If mild recession really comes sometime 2H23, I think the Fed will blink cause inflation will reach <2% by end of year rather than 3% end of year as Fed forecasted early this year
“A separate report showed the Fed’s preferred inflation gauge, the personal consumption expenditures price index, rose 3% from a year earlier in June, the smallest increase in more than two years. Core prices — which exclude food and energy and are regarded as a more reliable signal of underlying inflation — advanced by a less-than-expected 4.1%, also the least since 2021.”
(13-04-2023, 10:15 AM)specuvestor Wrote: US real interest rate is more or less zero now and I expect the real interest rate to go to 2% by end of the year. Mild recession that the market is expecting since last year is probably around the corner which will challenge the Fed whether to keep to 2% real rates.

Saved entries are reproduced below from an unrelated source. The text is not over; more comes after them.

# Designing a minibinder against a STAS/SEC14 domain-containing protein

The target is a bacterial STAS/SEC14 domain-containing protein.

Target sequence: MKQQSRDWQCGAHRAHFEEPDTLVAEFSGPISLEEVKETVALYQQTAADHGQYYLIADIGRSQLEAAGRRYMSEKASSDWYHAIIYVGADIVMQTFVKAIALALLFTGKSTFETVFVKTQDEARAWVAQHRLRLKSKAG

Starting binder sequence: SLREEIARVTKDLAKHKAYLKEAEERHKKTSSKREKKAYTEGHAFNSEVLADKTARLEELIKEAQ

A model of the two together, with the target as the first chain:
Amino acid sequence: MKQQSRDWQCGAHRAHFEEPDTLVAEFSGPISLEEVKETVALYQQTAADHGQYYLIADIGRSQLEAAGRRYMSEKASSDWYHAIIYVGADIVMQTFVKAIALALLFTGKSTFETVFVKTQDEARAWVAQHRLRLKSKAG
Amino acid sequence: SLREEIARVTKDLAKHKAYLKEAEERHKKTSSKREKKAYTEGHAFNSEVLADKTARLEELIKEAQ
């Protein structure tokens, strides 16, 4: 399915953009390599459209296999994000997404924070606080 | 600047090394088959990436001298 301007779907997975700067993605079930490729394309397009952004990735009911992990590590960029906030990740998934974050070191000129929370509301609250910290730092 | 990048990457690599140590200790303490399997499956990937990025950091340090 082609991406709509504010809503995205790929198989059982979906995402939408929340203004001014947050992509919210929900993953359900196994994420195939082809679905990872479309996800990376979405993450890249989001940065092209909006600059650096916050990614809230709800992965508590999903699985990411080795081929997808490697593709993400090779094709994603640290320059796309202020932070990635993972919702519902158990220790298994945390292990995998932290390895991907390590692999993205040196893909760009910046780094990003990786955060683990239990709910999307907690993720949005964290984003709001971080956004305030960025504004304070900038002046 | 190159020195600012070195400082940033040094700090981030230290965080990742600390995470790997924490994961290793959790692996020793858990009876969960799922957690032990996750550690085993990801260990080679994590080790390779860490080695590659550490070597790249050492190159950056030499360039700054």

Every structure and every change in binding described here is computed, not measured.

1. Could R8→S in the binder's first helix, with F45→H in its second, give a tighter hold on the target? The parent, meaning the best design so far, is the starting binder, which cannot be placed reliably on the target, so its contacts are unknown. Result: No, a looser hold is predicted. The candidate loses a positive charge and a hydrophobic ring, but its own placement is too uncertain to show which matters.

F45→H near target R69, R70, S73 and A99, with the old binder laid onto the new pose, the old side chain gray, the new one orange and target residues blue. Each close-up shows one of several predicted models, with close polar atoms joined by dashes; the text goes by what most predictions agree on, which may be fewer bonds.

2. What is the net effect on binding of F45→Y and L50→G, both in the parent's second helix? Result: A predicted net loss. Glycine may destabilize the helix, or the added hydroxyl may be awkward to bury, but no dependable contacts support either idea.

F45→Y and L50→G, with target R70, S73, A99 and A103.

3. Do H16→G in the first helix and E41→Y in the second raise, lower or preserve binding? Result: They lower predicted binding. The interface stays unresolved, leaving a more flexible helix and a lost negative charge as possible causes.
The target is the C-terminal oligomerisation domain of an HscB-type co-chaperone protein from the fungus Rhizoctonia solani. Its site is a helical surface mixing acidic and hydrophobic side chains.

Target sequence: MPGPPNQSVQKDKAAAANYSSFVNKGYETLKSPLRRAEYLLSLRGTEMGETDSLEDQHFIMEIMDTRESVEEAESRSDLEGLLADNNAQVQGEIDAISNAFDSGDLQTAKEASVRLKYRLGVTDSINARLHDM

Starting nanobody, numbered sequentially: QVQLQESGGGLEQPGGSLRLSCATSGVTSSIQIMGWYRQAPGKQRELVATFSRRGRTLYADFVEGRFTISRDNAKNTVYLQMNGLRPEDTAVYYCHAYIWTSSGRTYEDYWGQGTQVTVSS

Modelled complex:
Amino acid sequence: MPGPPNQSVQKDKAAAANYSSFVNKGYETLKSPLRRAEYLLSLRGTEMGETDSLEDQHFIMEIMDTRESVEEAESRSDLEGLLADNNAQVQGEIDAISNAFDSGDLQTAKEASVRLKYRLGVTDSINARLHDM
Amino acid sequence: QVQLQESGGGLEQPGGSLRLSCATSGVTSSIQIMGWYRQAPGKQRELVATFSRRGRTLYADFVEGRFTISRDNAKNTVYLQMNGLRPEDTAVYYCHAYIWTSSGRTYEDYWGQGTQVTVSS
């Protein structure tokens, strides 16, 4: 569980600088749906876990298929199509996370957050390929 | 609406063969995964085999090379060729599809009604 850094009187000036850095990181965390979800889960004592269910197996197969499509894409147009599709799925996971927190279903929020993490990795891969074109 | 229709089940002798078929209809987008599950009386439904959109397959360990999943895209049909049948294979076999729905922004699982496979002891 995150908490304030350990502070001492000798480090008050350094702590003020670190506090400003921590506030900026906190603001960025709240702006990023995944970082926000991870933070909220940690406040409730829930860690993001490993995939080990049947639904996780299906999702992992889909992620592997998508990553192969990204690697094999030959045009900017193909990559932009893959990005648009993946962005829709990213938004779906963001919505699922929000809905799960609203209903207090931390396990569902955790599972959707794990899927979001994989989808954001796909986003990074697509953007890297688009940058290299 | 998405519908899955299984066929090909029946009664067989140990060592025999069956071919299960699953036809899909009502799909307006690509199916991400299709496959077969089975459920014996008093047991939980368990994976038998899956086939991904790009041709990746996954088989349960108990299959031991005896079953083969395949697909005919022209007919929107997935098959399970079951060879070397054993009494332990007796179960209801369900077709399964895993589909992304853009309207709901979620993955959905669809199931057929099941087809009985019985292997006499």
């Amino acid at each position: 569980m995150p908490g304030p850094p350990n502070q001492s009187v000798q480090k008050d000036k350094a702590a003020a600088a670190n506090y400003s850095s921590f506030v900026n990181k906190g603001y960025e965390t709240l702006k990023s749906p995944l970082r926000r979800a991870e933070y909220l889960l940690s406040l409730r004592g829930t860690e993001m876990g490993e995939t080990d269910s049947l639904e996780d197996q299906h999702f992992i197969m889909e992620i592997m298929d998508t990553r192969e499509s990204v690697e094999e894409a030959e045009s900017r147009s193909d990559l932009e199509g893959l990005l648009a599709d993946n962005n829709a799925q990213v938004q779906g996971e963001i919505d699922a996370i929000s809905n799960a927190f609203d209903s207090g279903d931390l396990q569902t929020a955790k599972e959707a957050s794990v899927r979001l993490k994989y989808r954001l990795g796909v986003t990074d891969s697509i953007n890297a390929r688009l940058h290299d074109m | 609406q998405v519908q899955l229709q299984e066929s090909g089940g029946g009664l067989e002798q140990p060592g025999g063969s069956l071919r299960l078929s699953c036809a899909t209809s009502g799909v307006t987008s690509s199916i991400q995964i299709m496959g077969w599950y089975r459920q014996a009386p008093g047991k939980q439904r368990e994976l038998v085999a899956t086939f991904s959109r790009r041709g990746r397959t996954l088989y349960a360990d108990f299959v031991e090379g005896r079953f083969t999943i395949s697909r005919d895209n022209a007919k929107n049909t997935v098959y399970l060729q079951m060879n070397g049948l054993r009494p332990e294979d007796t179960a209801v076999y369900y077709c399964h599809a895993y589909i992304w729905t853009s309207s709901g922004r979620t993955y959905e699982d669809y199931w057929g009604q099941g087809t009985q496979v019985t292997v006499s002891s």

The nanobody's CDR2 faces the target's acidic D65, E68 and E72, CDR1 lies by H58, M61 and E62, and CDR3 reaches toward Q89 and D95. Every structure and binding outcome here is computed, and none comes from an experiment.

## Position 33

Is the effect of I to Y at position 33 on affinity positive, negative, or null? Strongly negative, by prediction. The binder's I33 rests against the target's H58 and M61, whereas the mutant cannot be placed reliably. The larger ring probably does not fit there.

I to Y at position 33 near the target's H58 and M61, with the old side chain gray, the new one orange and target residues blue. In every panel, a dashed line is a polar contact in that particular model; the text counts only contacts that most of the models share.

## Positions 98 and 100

How would we position or VB follows Buffett not going to second guess interest rates?
(Bloomberg Economics)
OUR TAKE: Headline CPI inflation that came in slightly below expectations in March will provide a bit of relief for the Fed. But still-elevated core prices show inflation remains sticky, and recent OPEC+ production cuts suggest the good news on headline inflation is likely to be short-lived.
Shelter should provide a strong disinflationary push over the summer. Even so, given ongoing strength in the labor market and the OPEC+ cuts — as well as pressure from labor-intensive services industries — we expect the FOMC to hike rates by another 25 basis points when it meets next month.
Headline CPI rose 0.1% in March — down from 0.4% in February — slightly below our and the consensus expectation of 0.2%. Year over year, headline CPI rose 5.0% (vs. 6.0% in February), also slightly below our and the consensus forecast of 5.1%.
Core prices rose 0.4% month on month and 5.6% in year-on-year terms, compared to 0.5% and 5.5%, respectively, in February. Both core figures matched our and the consensus forecasts. This was the first time year-over-year core was higher than the headline since January 2021, suggesting the Fed will need to maintain a higher-for-longer posture to sustainably rein in inflation.
Core-goods prices ticked up 0.2% in March (vs. 0.0% in February), and the year-over-year rise (1.5%) was the fastest since December. Prices of new vehicles rose 0.4%, while prices of used cars and trucks dropped 0.9%.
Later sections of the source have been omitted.